多発性硬化症治療学寄附講座
11月 7日に埼玉 MS研究会に行ってきました。東北大学大学院医学系研究科多発性硬化症治療学寄附講座の藤原一男教授の講演を聴きました。抗アクアポリン (AQP)-4抗体陽性の疾患概念を独立して捉えようという趣旨。
以前、報道で視神経脊髄型の多発性硬化症 (MS) に IFN-βは望ましくないと報道されたそうですが、実は抗 AQP-4抗体が陽性となる Neuromyelitis optica (NMO) では無効例が多かったり再発回数が増加する事例があったにしても、抗AQP-4抗体陰性の視神経脊髄型ではIFN-βが有効なのです。両者は分けて考える必要があります。この報道を見た患者の中に「多発性硬化症に IFN-βは有害なんだ」と誤解している方が少なからずいます。NMOと MSを別の病気として確立すれば、このような誤解は避けられるでしょう。NMOと MSでは治療法が異なるので、別の病気としてしまう方が、患者には理解しやすいのかもしれません。
また、病理学的にも髄鞘の障害が目立つ多発性硬化症に対して、Astrocyteの障害を主体とする NMOは別の概念と言えるのかもしれません。
更に学問的には、抗 AQP-4抗体陽性の脳病変も色々知られるようになってきており、延髄の線状の病変であったり、視床下部両側性の病変であったり意識障害を伴う広範な白質病変であったりします。これらは、AQP-4Ab associated CNS syndromeとして捉えるべきなのではないかと考えられています。

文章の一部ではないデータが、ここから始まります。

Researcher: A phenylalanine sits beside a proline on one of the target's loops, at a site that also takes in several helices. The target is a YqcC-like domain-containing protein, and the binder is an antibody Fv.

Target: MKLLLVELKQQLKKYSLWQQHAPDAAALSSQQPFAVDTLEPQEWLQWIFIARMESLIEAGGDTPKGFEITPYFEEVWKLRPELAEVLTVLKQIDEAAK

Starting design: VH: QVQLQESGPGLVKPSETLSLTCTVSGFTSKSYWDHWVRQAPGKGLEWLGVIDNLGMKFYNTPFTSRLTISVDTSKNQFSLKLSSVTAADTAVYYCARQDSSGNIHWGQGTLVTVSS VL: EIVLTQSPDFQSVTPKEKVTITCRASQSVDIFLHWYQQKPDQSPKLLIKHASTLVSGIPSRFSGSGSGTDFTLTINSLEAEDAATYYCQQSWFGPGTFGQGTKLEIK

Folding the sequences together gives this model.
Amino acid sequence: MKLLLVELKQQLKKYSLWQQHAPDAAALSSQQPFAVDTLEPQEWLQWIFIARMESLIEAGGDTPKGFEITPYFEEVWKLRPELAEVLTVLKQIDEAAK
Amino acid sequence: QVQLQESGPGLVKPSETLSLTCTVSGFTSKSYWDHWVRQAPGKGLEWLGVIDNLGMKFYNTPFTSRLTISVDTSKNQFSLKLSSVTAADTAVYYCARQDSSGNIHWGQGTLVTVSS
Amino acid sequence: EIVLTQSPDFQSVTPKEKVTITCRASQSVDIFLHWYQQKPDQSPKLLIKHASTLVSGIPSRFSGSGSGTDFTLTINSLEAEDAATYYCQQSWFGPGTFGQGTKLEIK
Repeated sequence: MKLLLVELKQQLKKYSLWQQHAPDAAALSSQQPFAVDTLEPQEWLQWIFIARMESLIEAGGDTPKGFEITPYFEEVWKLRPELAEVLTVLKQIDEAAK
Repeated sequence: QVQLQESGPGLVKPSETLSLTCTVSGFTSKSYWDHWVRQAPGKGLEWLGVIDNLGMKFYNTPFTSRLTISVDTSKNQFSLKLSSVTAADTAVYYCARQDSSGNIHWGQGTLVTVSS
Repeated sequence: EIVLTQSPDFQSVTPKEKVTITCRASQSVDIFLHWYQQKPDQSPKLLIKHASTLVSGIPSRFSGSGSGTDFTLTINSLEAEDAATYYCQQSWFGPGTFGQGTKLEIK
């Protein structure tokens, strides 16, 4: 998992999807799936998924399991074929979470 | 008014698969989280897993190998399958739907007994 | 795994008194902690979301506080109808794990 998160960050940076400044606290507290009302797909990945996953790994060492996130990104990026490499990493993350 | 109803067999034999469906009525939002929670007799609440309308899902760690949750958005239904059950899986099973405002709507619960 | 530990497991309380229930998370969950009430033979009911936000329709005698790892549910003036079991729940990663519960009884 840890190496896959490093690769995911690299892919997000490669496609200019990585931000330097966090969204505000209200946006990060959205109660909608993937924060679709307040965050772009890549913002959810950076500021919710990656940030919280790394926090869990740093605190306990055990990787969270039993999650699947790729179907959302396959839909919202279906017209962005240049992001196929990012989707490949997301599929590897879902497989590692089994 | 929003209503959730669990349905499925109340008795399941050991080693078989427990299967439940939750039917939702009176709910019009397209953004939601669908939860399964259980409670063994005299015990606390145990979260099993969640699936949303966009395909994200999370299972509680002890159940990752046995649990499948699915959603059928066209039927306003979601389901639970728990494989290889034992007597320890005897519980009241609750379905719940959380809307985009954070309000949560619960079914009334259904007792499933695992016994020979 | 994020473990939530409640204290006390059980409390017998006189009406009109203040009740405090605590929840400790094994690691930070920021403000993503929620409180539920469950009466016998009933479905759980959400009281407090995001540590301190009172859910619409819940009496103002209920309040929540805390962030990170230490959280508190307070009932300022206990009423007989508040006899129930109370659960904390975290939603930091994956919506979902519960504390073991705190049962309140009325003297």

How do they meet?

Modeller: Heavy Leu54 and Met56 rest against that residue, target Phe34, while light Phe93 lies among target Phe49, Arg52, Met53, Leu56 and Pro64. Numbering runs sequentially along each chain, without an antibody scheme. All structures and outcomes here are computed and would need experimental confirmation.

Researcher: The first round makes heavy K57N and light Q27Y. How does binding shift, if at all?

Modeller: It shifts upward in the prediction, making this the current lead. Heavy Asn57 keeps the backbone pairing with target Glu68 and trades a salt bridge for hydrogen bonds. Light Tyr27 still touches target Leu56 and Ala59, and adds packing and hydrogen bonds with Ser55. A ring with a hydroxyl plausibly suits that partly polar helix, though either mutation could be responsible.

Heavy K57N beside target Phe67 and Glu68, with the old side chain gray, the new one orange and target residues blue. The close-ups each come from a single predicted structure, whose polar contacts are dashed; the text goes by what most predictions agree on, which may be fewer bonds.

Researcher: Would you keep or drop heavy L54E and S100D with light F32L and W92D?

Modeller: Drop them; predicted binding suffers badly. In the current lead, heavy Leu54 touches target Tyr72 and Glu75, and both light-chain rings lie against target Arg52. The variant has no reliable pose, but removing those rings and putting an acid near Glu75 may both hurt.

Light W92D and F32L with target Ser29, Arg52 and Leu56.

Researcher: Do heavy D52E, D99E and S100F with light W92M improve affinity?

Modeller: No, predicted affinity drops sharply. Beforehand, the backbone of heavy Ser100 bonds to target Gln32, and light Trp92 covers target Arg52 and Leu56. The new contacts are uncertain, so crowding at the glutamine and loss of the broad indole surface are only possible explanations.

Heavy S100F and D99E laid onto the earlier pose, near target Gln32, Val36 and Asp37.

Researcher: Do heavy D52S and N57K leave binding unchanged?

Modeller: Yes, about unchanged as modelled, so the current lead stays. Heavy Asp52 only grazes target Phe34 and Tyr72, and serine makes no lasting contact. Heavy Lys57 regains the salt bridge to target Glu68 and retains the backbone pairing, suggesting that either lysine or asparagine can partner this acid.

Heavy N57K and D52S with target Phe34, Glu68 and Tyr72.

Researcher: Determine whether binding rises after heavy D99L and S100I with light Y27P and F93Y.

これらの知見から、NMOを独立した特定疾患として厚生労働省に認めさせ、治療法に免疫抑制剤などを保険適応で認めさせるというのが藤原教授の願望の一つです。NMOには免疫抑制剤が有効で治療ガイドラインにも定められているのですが、現状ではその免疫抑制剤が保険適応ですらないのです。高額な薬なのに・・・(保険は詳記を書けば通りますが、切られるリスクもあります)。
この分野のオピニオン・リーダーの講演で、わかりやすい講義でした。眼科では「視神経炎にはステロイドは必要ない」という考えがスタンダードです。しかし、視神経炎が NMOの初発症状であることも多く、眼科医もこのような知識が必要だと思います。今回は、眼科の先生を連れて行ったのですが、非常に感激してもらえました。視神経炎の段階で NMOと診断して治療を開始できれば、脳病変や脊髄病変、失明を防げるようになる可能性があります。眼科界でも一大センセーションが起こるかもしれませんね。ただ、眼科では視神経炎という分野は非常にマイナーで、研究者が少ないので、一般に認知されるようになるには少し時間がかかるかもしれません。
さて、講演の最後に藤原先生の教室の Web pageが紹介されました。特にブログは数日おきに更新するので是非見て欲しいということでした。実際に覗いてみると、私が聞いた講演の内容の多くが載っていました。抗 AQP-4抗体の検体の送り方なども書いてありますので、是非見てみてください。